*** DATA FOR THE TASK Section Begins ***
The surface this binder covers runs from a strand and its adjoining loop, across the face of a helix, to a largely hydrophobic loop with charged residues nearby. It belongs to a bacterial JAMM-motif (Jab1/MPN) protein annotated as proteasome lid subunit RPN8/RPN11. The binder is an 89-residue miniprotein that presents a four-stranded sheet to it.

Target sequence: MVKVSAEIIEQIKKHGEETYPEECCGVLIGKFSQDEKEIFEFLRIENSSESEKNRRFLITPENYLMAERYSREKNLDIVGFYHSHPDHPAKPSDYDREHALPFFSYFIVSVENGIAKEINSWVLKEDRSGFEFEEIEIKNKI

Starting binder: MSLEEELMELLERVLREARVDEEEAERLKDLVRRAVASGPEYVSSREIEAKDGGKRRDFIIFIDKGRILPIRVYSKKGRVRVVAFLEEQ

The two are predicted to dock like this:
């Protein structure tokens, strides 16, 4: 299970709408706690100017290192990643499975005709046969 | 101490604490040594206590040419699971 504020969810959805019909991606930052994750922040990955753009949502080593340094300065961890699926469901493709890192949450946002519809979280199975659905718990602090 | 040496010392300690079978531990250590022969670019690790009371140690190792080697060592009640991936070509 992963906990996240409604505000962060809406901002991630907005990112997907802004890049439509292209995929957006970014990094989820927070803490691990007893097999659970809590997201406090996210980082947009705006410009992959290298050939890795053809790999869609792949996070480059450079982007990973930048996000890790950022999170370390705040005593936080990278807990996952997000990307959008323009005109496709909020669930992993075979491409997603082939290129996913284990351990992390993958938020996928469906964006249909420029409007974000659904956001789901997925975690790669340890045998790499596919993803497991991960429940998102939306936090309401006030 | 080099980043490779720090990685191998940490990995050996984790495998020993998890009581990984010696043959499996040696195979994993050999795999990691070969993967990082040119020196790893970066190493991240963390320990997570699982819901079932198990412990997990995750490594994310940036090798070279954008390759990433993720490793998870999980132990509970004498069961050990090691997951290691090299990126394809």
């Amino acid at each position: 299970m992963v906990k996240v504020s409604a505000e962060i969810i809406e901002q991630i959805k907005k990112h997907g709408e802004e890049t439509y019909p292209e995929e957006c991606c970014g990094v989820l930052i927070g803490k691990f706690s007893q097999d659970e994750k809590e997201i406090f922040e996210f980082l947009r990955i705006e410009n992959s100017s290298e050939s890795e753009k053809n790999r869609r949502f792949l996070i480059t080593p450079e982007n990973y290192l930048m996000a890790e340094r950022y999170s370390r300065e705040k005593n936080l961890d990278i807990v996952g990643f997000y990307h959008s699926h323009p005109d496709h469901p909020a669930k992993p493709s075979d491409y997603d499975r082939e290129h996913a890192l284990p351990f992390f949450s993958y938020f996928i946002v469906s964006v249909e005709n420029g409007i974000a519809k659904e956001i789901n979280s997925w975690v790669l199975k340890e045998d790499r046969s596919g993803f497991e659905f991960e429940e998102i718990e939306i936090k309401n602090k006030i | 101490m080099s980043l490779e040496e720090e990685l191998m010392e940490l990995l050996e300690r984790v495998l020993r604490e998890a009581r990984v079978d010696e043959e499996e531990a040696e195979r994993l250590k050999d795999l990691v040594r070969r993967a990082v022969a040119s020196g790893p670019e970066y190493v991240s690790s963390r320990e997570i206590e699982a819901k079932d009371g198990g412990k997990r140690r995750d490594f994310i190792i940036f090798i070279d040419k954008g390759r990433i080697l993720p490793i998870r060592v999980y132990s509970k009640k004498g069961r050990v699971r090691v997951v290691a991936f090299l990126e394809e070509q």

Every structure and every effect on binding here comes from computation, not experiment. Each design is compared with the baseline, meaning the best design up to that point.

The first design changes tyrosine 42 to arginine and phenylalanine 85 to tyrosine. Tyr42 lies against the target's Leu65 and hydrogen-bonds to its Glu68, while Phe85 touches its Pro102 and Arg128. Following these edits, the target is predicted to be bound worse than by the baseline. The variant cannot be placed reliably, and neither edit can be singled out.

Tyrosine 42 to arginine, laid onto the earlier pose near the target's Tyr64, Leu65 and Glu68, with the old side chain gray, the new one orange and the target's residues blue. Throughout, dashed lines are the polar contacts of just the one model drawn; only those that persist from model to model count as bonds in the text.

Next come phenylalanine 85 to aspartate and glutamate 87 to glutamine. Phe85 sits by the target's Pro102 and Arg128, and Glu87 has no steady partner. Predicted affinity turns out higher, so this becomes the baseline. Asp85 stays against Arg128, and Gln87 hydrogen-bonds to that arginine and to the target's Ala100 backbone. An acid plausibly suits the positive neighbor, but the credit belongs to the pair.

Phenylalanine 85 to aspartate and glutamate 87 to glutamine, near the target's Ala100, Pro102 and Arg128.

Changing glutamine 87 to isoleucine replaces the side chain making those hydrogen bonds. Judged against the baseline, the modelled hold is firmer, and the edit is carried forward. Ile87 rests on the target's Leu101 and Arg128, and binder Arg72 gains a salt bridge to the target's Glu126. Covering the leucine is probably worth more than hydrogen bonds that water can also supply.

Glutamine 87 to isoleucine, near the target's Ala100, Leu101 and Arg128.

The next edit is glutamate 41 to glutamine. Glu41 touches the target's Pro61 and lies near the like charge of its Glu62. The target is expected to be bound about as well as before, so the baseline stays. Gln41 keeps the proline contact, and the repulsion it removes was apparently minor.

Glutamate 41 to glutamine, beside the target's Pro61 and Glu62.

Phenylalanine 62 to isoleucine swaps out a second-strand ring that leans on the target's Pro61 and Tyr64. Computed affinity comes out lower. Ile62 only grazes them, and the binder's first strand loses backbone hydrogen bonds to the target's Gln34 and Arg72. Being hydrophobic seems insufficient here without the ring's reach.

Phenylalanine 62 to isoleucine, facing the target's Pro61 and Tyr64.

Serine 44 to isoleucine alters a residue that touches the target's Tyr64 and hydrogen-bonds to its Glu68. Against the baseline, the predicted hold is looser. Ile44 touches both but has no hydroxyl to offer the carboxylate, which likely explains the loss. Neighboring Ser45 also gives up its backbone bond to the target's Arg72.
*** DATA FOR THE TASK Section Ends ***
*** DATA FOR THE TASK Section Begins ***
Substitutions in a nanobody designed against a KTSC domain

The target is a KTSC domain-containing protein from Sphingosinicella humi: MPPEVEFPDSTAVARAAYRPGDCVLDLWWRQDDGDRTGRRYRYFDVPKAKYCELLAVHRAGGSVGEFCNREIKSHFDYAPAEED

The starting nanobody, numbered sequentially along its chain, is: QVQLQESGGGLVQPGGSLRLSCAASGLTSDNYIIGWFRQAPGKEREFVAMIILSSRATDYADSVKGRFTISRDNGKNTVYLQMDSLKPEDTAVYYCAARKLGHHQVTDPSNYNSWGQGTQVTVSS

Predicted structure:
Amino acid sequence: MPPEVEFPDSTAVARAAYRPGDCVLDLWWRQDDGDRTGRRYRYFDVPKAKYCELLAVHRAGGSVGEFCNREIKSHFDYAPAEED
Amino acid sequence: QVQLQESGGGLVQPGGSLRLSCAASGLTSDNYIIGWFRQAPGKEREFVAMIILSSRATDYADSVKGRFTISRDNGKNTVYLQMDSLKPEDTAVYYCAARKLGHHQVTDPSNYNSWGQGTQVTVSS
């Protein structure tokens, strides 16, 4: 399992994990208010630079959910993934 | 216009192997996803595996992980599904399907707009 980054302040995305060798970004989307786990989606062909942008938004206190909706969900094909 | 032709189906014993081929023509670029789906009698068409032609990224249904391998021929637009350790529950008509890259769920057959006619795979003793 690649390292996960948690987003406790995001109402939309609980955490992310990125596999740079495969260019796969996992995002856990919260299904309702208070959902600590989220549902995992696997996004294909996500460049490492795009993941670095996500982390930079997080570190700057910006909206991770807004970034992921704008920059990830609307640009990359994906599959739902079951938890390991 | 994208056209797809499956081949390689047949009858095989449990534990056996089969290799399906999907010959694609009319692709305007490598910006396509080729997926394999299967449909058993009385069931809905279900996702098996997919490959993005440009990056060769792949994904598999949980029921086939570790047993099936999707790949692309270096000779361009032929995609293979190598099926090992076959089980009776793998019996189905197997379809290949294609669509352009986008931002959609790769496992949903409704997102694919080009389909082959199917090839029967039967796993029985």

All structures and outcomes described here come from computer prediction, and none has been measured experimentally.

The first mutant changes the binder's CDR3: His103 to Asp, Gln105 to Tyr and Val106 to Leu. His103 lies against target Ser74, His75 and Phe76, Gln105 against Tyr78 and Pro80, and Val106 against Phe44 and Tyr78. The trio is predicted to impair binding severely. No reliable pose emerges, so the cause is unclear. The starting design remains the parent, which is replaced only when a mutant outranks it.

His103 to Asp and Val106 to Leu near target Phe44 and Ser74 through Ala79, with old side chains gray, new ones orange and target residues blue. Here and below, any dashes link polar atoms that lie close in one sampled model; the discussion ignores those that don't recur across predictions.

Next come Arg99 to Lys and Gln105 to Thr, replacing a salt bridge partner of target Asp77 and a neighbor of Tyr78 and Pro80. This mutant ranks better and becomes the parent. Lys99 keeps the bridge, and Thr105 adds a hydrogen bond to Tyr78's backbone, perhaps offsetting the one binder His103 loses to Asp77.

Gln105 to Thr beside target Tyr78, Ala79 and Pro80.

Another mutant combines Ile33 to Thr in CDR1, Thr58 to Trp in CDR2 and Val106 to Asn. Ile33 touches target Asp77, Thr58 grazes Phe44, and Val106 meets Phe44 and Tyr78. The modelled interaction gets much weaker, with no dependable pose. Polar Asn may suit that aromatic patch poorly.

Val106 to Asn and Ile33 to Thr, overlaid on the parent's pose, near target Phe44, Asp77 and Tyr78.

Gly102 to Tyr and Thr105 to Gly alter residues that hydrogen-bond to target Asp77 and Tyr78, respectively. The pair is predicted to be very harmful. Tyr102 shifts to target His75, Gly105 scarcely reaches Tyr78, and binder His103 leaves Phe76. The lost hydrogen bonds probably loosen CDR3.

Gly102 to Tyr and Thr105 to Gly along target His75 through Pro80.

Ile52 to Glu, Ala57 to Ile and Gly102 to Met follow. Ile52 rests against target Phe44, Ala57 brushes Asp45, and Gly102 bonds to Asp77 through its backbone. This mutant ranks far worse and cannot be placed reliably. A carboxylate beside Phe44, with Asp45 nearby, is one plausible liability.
*** DATA FOR THE TASK Section Ends ***
[WHAT IS EXPECTED]: Scan the data for the string "affinity" and copy each line in which it occurs.

[TASK ANSWER]:
Next come phenylalanine 85 to aspartate and glutamate 87 to glutamine. Phe85 sits by the target's Pro102 and Arg128, and Glu87 has no steady partner. Predicted affinity turns out higher, so this becomes the baseline. Asp85 stays against Arg128, and Gln87 hydrogen-bonds to that arginine and to the target's Ala100 backbone. An acid plausibly suits the positive neighbor, but the credit belongs to the pair.
Phenylalanine 62 to isoleucine swaps out a second-strand ring that leans on the target's Pro61 and Tyr64. Computed affinity comes out lower. Ile62 only grazes them, and the binder's first strand loses backbone hydrogen bonds to the target's Gln34 and Arg72. Being hydrophobic seems insufficient here without the ring's reach.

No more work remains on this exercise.